European stock markets have rallied in anticipation of an informal summit of European Union leaders Wednesday in Brussels. A major policy pivot is expected to address the euro zone’s debts and deficits crisis.
Up to now, European leaders have emphasized austerity, and that has cost some of them their jobs. The new approach is likely to focus on the same kind of growth President Obama has pursued in the United States — where Democrats and Republicans are drawing opposite conclusions from the euro crisis.
If you listen to House Speaker John Boehner (R-Ohio), the grand lesson to be drawn from the crisis in Europe is this: Very bad things can happen when a nation’s debt gets too high.
“People aren’t clamoring to invest in Greece today,” he said on ABC over the weekend. “And if we don’t begin to deal with our debt and our deficit in an honest and serious way, we’re not going to have many options.”

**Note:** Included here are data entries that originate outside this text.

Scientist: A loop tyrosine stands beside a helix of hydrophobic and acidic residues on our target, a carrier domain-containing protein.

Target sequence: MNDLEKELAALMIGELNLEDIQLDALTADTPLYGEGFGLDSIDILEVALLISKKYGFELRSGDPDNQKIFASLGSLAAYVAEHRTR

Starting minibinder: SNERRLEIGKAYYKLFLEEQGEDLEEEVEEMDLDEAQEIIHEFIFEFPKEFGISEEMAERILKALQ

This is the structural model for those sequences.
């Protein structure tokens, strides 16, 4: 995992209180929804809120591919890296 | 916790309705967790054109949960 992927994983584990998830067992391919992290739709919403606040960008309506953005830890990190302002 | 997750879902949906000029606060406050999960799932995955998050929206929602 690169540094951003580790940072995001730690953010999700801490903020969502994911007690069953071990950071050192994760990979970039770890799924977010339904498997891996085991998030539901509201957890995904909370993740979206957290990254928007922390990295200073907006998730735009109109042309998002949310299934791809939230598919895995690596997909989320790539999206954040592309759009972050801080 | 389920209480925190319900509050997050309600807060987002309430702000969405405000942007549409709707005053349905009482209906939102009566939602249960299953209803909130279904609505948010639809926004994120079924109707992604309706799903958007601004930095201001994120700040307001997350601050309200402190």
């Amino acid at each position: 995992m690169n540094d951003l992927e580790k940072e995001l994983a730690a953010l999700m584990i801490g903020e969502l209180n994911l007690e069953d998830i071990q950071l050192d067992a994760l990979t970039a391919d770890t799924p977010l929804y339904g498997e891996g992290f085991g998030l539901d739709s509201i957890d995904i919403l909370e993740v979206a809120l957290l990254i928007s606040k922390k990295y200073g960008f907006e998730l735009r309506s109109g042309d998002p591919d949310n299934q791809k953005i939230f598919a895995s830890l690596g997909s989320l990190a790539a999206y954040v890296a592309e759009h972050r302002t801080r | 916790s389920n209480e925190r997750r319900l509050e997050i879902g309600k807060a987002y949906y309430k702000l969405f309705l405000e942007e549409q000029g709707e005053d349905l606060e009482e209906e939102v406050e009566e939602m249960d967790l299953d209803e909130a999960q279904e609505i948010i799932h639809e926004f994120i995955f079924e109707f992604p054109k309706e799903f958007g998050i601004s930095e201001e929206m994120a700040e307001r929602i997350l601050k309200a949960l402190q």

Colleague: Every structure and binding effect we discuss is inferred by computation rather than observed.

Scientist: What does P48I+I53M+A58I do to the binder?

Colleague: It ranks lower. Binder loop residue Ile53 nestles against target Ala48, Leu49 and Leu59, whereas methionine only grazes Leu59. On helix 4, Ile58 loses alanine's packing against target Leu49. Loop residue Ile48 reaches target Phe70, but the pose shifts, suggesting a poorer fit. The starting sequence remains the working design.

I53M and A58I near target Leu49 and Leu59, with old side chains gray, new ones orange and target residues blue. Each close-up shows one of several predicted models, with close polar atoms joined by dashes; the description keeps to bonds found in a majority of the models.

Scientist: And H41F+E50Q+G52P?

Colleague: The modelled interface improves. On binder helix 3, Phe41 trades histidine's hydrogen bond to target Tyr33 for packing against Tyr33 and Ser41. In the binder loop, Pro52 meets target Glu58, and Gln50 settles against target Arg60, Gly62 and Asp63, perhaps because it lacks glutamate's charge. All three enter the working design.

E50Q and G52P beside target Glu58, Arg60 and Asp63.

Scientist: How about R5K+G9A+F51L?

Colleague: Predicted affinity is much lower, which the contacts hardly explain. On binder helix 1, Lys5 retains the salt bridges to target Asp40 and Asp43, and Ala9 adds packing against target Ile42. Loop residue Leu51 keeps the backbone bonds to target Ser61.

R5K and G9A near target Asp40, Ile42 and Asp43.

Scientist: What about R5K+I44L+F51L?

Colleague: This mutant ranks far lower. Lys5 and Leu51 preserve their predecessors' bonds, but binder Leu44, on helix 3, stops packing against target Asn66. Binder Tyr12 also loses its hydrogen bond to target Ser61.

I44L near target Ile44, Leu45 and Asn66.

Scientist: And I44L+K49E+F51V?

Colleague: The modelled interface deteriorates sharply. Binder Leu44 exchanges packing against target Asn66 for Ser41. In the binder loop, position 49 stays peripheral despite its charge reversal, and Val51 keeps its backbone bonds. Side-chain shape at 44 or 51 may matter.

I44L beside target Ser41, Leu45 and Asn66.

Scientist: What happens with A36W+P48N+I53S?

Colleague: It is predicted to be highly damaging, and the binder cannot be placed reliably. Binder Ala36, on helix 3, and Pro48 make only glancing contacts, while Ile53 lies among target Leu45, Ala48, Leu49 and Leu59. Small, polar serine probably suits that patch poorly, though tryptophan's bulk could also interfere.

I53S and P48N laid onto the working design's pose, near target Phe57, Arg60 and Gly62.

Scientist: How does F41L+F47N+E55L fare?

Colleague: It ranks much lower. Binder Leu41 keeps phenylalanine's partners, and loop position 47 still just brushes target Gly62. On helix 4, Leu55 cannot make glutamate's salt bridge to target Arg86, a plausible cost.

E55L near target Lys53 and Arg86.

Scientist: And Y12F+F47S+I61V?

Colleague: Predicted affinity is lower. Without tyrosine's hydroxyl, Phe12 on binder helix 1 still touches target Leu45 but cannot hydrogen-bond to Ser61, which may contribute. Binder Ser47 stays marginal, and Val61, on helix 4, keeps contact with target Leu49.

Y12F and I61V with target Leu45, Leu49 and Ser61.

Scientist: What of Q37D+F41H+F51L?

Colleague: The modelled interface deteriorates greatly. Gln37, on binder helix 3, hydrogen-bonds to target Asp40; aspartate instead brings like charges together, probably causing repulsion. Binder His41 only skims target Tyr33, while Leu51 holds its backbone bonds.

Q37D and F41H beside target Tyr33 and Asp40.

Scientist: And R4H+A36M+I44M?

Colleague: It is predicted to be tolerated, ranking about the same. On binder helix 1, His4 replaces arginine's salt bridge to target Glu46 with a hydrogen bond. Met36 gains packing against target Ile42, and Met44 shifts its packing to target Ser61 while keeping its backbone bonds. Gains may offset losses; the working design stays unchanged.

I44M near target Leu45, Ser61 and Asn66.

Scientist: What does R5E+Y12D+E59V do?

Rep. Cliff Stearns, a Florida Republican who’s a member of the House Tea Party Caucus, considers Europe a clear warning for the U.S.: “I think the lesson to be learned is that we need to reduce spending here, or we’ll run into the same situation.”
But Democrats in Congress have a very different takeaway from Europe’s woes — namely, that austerity has only made matters worse.
“It’s not an accident that the American economy is outperforming all the European economies, including England, where they put in severe austerity,” said Rep. Barney Frank (D-Mass.), ranking member of the House Financial Services Committee, “because we have resisted that severe austerity and have done more spending.”
A ‘Balanced’ Approach
Obama, after meeting with Europe’s leaders this week, called for a “balanced” approach to the euro crisis that very much resembles his own: a commitment to long-term fiscal discipline while pursuing growth in the short term.
“The good news was you saw a consensus across the board from newly elected [French] President [Francois] Hollande to [German] Chancellor [Angela] Merkel to other members of the European community that that balanced approach is what’s needed right now,” he said.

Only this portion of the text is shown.